┌─ Source information
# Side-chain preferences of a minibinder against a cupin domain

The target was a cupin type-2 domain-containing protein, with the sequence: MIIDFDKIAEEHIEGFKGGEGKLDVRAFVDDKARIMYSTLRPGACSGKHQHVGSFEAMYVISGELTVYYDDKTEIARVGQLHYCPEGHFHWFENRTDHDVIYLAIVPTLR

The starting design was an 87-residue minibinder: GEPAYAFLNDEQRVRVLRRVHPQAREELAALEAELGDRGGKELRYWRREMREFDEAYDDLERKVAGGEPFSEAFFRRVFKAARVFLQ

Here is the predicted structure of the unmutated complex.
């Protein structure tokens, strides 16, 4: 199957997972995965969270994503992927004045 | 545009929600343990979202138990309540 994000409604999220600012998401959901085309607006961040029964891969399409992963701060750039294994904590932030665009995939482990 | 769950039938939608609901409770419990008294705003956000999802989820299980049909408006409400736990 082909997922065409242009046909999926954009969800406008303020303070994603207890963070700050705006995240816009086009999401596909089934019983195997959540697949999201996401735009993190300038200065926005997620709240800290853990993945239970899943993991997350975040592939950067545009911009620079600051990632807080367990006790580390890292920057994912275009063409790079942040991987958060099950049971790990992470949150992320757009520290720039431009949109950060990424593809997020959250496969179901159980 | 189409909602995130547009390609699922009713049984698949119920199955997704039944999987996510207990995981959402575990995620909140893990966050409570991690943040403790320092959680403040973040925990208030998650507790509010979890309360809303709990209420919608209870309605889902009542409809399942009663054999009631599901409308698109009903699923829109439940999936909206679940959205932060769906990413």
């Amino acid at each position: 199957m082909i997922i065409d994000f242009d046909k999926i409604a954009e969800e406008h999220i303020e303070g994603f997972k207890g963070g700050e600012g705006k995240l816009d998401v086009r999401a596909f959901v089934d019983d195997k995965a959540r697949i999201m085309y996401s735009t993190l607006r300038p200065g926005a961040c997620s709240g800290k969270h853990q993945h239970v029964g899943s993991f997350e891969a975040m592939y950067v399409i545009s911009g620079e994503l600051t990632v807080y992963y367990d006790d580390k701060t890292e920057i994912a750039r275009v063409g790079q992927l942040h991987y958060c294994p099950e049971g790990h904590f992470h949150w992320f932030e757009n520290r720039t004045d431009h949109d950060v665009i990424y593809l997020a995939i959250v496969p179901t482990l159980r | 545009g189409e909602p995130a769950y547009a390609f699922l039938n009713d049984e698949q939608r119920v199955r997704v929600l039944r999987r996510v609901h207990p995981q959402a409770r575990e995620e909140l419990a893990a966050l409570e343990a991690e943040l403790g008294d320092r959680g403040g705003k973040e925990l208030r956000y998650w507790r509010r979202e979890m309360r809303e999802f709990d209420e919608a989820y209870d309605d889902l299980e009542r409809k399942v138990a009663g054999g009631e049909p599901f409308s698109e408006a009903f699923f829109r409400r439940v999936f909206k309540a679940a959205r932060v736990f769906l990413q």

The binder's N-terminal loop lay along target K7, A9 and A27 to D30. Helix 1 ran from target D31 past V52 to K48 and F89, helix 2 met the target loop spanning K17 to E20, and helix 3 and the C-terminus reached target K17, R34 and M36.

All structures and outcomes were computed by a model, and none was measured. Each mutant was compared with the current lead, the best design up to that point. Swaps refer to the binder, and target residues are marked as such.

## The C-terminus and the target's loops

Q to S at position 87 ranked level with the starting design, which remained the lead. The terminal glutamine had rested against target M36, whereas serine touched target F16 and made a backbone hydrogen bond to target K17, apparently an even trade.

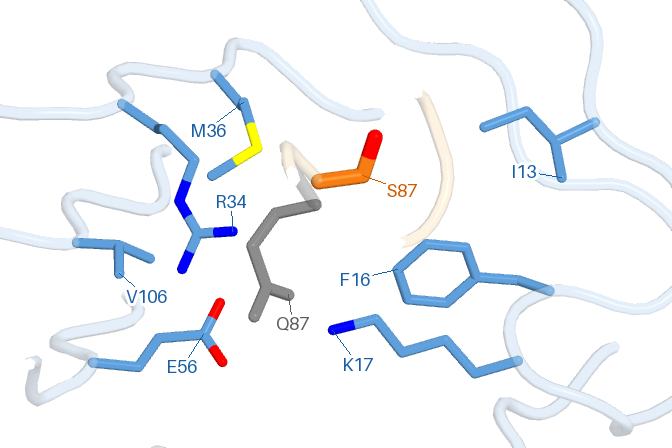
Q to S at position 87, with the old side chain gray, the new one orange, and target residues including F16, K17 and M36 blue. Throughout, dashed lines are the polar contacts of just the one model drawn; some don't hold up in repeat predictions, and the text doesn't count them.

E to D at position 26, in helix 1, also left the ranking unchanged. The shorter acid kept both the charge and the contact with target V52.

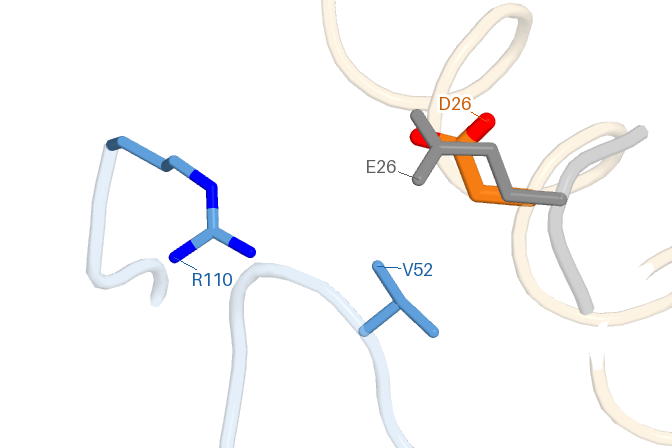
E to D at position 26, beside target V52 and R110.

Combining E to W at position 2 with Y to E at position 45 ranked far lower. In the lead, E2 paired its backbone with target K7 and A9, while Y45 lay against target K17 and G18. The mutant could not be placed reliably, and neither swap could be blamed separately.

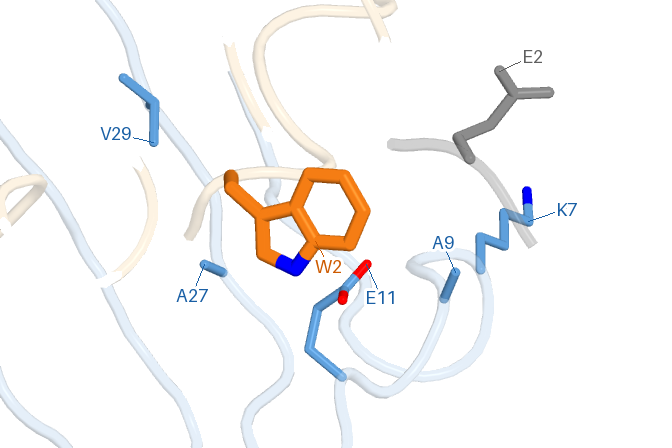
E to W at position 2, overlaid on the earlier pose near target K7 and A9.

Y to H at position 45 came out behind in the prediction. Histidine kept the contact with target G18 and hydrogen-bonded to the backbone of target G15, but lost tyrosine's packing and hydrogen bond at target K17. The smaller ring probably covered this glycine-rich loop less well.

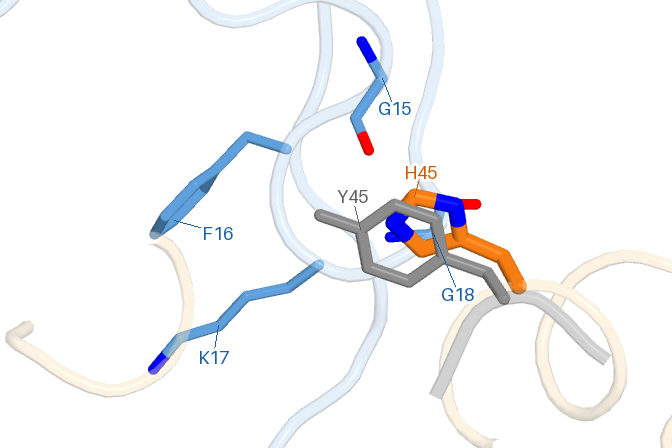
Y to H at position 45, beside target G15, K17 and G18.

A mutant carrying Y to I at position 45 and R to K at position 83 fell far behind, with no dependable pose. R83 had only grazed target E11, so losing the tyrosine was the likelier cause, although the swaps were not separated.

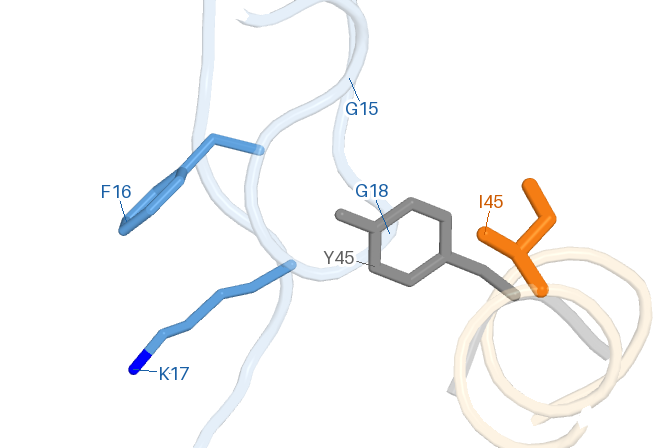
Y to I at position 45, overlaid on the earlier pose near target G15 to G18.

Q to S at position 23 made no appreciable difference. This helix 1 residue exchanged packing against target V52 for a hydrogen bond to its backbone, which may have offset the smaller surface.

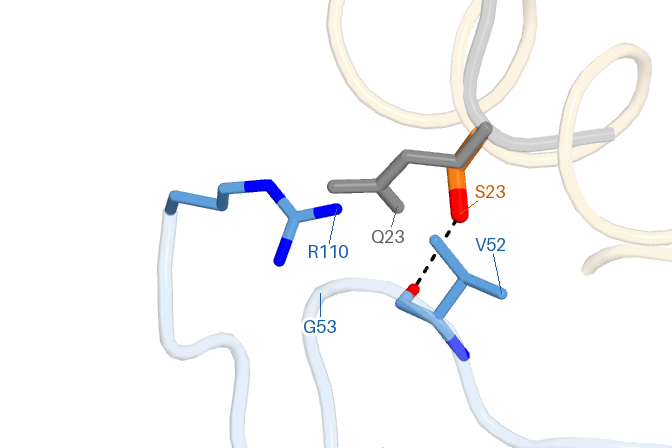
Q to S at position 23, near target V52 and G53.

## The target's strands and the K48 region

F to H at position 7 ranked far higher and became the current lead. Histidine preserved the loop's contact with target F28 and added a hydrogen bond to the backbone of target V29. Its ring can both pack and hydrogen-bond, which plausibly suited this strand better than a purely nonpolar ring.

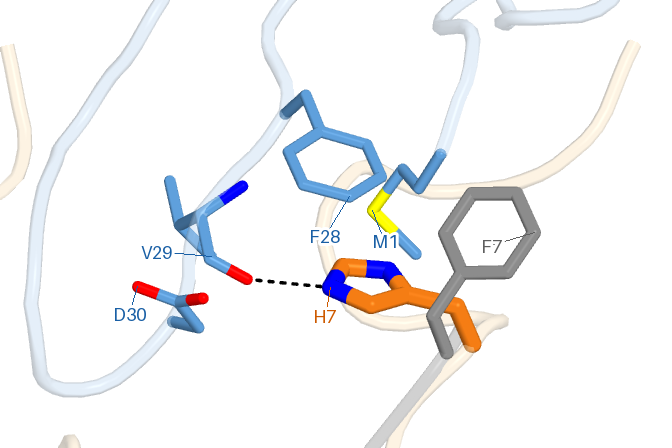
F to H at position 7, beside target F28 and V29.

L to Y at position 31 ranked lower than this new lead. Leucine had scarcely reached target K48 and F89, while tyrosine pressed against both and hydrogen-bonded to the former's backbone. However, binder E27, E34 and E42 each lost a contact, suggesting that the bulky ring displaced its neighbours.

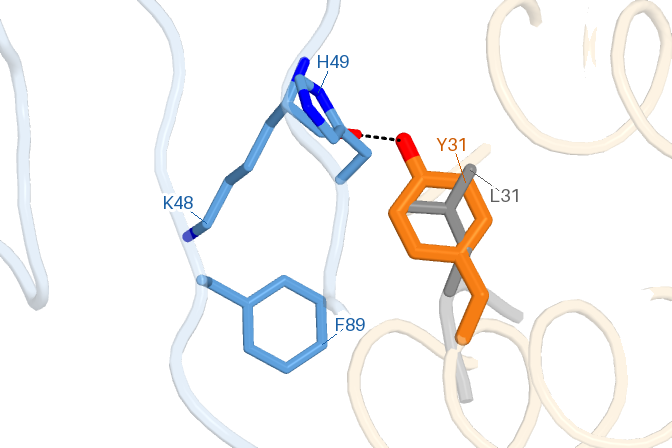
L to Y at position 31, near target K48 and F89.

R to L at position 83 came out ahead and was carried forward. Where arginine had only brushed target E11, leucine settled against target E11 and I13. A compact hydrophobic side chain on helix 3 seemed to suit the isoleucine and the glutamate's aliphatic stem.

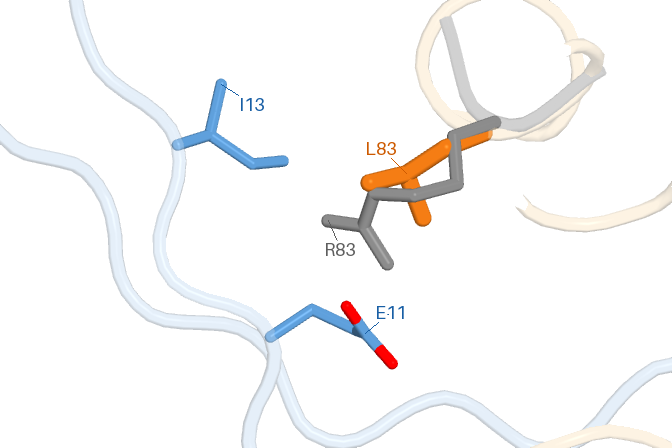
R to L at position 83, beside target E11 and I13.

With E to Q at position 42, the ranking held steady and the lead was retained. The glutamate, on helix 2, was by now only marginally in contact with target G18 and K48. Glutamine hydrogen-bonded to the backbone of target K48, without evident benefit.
└─
» Exercise aim: What lines in the data hold the word "residues"? Return them.

» Solution:
All structures and outcomes were computed by a model, and none was measured. Each mutant was compared with the current lead, the best design up to that point. Swaps refer to the binder, and target residues are marked as such.
Q to S at position 87, with the old side chain gray, the new one orange, and target residues including F16, K17 and M36 blue. Throughout, dashed lines are the polar contacts of just the one model drawn; some don't hold up in repeat predictions, and the text doesn't count them.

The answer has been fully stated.